$6,600,000 – Failure to Diagnose Cancer on Time

A Philadelphia jury yesterday awarded more than $6.6 million in damages to a woman who sued two doctors for failing to diagnose breast cancer in time to halt its spread to her liver and other vital organs.

The plaintiff, Annette Urquhart, is entitled to about $6.338 million, as she was held 5 percent contributory negligent for failing to secure a third opinion.

Urquhart’s obstetrician-gynecologist, Carl held 25 percent responsible for the delayed diagnosis, and her family doctor, Earl Zipin, 70 percent, said Urquhart’s lawyer, Michael F. Barrett of Saltz Mongeluzzi & Barrett, who tried the case along with Ara Richard Avrigian of the Saltz Mongeluzzi firm.

The verdict came down yesterday after a week-long trial In 1993, Urquhart, then 34, had a fibroidectomy from the uterus. In November of that year, five weeks short of her 35th birthday, she received a six-month checkup from Della Badia.

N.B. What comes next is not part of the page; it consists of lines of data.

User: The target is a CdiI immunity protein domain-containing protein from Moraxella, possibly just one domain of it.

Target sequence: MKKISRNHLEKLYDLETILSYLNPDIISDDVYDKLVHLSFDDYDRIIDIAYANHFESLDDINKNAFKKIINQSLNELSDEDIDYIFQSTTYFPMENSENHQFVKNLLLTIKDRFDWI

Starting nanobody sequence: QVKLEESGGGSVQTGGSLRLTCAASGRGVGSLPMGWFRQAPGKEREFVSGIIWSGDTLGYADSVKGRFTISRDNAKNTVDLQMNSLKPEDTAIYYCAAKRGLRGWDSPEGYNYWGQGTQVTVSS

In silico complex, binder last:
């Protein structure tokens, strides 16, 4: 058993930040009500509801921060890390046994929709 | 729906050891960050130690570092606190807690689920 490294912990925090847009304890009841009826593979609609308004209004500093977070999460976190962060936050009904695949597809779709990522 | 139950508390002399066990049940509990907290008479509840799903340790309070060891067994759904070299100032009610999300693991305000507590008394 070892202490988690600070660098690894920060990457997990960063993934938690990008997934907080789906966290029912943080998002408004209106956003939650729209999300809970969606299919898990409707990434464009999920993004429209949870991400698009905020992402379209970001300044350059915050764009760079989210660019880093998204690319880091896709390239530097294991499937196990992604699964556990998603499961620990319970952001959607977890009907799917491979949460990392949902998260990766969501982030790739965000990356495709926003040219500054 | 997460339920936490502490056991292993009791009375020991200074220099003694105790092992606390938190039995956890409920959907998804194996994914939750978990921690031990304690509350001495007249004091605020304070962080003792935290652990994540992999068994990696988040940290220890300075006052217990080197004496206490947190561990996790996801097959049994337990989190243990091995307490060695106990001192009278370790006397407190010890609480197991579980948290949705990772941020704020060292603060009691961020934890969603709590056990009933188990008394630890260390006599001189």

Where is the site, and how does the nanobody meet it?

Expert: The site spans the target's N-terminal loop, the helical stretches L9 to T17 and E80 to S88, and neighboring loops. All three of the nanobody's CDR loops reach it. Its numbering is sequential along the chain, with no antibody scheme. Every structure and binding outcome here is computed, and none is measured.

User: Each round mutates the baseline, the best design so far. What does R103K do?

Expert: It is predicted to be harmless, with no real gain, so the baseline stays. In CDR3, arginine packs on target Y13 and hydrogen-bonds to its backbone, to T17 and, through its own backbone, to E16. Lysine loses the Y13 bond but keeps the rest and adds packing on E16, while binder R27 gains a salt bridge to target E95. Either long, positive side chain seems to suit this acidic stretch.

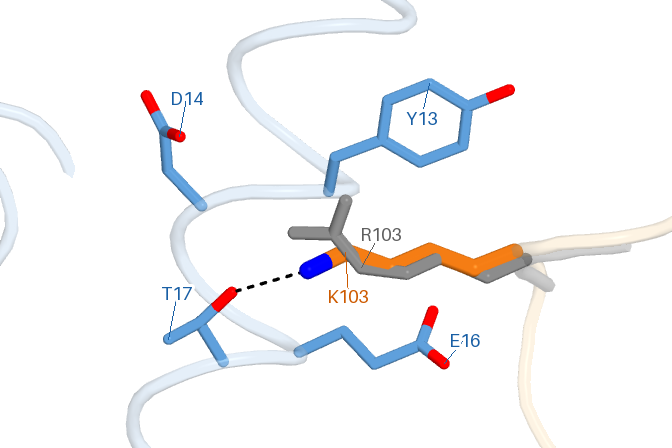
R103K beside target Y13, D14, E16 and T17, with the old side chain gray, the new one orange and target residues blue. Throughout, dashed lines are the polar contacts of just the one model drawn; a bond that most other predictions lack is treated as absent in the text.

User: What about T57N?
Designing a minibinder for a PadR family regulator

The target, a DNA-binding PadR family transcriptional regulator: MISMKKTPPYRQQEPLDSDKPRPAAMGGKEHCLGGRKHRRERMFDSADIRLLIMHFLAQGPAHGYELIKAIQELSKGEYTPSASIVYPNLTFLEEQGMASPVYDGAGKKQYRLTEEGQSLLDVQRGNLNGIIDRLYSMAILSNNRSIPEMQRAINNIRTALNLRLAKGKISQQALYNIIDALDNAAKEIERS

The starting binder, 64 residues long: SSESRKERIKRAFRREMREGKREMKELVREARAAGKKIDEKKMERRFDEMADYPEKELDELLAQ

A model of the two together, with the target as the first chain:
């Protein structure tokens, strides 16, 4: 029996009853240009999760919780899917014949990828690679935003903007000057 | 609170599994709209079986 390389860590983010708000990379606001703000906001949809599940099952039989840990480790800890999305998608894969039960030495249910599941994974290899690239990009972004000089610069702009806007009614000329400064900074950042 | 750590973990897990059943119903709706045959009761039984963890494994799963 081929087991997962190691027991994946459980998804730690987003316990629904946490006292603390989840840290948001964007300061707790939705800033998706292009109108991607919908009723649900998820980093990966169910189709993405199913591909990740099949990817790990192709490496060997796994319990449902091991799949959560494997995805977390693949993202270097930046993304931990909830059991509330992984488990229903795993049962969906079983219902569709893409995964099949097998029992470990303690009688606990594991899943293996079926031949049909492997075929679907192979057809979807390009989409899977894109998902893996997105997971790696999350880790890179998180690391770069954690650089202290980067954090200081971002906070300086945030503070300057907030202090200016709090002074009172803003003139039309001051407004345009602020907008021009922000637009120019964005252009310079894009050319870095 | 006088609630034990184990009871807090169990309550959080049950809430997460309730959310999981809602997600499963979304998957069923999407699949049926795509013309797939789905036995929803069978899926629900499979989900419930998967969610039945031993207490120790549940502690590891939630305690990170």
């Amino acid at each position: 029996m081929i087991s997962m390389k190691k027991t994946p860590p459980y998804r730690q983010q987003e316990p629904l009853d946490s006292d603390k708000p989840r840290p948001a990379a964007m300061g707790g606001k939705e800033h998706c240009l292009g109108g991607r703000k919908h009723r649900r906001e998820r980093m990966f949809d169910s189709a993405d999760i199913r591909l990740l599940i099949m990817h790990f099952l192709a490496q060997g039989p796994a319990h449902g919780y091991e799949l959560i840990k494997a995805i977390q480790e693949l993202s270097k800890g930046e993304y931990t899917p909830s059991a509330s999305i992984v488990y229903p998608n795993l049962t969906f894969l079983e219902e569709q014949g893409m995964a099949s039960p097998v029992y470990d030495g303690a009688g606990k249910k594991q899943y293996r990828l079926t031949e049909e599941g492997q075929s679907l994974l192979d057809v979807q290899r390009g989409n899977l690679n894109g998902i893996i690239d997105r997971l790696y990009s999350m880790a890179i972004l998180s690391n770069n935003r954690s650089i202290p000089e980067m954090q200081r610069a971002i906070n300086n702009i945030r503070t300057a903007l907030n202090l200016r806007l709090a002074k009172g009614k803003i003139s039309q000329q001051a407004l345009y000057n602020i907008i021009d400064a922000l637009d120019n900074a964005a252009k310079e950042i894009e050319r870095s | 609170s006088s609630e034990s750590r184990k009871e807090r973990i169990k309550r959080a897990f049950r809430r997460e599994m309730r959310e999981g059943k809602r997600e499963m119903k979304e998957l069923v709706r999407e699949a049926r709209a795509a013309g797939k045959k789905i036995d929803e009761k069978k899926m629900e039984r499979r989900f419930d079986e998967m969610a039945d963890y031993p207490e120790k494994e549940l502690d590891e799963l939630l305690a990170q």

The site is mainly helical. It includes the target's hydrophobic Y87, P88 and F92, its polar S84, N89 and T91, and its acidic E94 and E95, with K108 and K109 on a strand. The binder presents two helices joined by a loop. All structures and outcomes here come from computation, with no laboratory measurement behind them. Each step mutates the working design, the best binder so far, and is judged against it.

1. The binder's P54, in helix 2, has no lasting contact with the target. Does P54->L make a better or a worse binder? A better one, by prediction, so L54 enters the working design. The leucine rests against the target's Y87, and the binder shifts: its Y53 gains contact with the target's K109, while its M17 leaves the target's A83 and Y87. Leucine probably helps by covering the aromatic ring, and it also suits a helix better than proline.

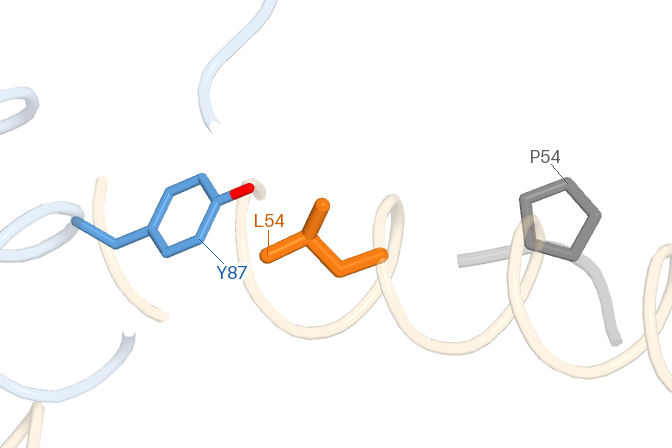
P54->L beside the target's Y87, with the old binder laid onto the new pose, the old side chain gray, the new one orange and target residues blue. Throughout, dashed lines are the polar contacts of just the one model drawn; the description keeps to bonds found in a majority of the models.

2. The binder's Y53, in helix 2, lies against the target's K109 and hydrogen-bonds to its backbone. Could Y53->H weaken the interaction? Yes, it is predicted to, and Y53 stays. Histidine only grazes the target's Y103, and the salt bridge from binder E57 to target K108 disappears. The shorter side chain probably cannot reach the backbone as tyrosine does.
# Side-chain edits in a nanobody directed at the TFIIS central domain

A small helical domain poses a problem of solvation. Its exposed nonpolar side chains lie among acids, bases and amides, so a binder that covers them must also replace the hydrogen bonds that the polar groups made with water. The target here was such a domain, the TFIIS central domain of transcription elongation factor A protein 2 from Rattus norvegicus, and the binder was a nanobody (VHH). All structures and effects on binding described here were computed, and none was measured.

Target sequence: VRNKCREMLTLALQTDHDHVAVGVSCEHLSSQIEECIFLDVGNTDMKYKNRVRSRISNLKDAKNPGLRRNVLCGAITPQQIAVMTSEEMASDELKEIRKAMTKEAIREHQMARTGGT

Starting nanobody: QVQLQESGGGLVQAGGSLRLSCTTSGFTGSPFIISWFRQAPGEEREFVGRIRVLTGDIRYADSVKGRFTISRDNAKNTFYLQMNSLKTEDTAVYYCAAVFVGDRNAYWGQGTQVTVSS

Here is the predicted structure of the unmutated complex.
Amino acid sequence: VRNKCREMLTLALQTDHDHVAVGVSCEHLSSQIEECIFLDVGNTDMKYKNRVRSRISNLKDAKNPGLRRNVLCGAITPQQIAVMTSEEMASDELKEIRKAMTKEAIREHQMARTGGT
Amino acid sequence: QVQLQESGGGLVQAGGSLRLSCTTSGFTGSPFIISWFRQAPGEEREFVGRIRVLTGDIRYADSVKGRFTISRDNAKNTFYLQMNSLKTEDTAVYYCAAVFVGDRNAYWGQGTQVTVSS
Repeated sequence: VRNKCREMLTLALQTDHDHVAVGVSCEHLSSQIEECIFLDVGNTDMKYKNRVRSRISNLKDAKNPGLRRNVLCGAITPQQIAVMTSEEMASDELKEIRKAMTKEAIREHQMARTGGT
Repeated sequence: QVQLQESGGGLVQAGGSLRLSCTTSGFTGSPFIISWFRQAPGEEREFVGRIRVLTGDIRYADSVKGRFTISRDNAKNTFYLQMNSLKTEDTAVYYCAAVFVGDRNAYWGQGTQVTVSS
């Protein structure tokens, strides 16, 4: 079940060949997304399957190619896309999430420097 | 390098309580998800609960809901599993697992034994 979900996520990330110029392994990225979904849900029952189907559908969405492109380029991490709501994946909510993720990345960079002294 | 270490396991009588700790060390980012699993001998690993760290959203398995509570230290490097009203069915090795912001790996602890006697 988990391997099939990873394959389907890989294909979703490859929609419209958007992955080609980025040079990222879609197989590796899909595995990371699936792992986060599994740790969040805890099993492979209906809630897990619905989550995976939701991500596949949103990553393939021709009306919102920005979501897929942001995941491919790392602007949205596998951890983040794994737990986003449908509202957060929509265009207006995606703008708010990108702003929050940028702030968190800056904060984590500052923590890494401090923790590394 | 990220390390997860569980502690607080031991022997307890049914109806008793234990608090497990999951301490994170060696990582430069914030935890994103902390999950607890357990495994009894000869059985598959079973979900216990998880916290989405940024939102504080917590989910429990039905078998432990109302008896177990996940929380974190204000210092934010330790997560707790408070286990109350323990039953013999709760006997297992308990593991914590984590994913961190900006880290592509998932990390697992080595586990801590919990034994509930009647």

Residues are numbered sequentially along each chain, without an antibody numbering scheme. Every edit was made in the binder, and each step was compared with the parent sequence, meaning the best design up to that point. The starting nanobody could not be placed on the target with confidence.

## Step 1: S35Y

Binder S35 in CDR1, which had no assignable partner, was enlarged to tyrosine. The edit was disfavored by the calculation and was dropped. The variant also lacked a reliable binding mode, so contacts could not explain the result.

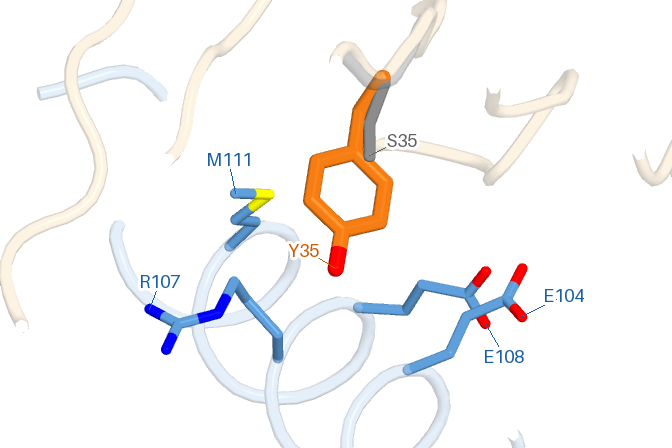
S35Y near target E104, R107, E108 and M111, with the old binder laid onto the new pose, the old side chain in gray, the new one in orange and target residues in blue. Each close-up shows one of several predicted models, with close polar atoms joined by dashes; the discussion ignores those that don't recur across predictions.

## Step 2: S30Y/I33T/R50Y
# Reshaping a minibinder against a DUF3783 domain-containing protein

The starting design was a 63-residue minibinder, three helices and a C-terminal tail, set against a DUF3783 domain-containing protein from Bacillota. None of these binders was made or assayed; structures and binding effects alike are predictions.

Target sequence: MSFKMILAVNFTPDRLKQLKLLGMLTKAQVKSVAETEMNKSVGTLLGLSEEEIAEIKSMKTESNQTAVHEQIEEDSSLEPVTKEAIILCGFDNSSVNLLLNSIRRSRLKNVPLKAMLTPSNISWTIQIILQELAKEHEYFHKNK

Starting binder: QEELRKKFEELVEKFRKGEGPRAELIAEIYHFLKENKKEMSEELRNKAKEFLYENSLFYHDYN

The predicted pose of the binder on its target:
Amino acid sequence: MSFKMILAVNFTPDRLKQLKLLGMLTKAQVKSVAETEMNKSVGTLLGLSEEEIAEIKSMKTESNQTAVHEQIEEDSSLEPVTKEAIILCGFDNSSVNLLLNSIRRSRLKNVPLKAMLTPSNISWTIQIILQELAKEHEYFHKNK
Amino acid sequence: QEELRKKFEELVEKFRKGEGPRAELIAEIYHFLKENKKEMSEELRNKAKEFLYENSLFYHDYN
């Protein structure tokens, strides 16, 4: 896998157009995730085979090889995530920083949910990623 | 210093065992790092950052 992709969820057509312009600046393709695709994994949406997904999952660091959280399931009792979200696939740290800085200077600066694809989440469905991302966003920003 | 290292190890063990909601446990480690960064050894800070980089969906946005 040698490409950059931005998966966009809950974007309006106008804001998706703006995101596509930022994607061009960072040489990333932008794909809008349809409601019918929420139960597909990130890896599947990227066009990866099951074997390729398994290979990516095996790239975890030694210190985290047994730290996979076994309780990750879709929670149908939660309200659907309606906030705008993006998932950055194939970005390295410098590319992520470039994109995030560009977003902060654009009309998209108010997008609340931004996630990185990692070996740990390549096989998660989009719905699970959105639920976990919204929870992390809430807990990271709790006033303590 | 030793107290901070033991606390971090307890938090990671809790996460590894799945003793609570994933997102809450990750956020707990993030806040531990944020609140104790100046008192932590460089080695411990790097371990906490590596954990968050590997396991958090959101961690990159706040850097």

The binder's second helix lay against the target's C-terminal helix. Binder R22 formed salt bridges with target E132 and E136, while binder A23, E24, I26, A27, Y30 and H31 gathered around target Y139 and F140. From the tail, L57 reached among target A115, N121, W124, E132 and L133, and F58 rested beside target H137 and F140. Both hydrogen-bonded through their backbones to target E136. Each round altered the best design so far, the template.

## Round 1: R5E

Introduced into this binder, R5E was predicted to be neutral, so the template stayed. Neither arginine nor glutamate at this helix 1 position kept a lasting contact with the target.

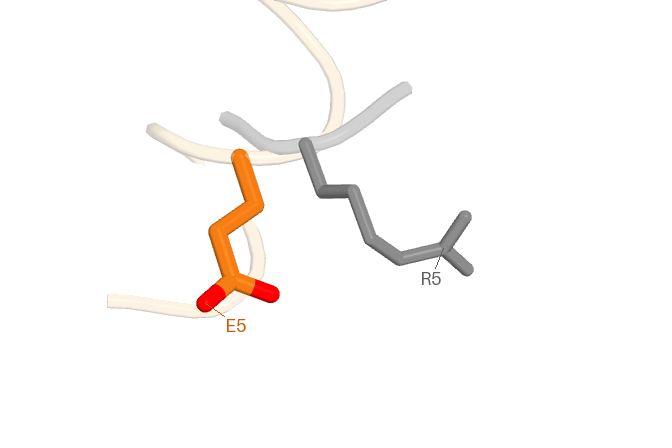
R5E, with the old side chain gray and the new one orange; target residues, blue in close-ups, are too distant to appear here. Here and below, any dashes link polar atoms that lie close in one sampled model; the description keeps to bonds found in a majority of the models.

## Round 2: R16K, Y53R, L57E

The patient said that she complained of a lump in her right breast, but Della Badia said that his records showed her complaint to be of nipple tenderness.

A breast examination was negative, but there was no referral for mammography, no referral to a second doctor, and no plans for follow-up, Barrett said.

“This despite the fact that it was five weeks before [Urquhart] would be 35 years old, and that Dr. Della Badia’s office procedure was to give a screening mammogram to 3 5-year old women,” Barrett said.

Nine weeks later, in February 1994, Urquhart went to Zipin, complaining of a lump in her breast that she detected one or two weeks after her surgery.

According to Barrett, Zipin did no exam, ordered no mammogram, and did not seek a second opinion. Barrett said that Zipin testified that he relied on his patient’s description of Della Badia’s treatment in deciding not to investigate Urquhart’s complaint more thoroughly.

“The main theme, as it is in many medical malpractice cases, is the trust my client placed in her doctors and the responsibility they had,” Barrett said.

The lawyer for Zipin, Michael McGilvery of Wright Young & McGilvery, could not be reached for an immediate comment yesterday afternoon.

It was in March 1996 on a visit to Zipin that the doctors noticed that a lump in Urquhart’s breast had grown.

A mammogram detected breast cancer, and then doctors began aggressive treatment, with a mastectomy, chemotherapy, and radiation treatments. But by the time it was caught, Barrett said, the cancer had metastasized to Urquhart’s liver, spine, and other organs.

Barrett said the main defenses were that the delayed diagnosis was not the reason for the course of Urquhart’s cancer. But the defense did not rely on a “doubling time theory” even though it had expert reports using the theory. The “doubling time” approach measures the rate of a malignancy’s growth after diagnosis and extrapolates from that to estimate the tumor’s size when a plaintiff says it should have been diagnosed. The method has been under harsh attack in recent months.

There was one offer to settle the case, a “high-low” proposal that limited the judgment to an $800,000 maximum and a $300,000 minimum, Barrett said. The proposition was rejected, and plaintiffs stuck to a firm demand of $1.2 million through the trial.

The defense lawyer for Della Badia was David Griffith of the Harvey Pennington firm. The verdict reflected $6.2 million in pain and suffering by Urquhart and $47 1,000 in medical bills. Urquhart, who has relied on the use of a wheelchair since cancer collapsed her spinal column, appeared and testified in the case, Barrett said. before Judge Jacqueline F. Allen with a jury of 12.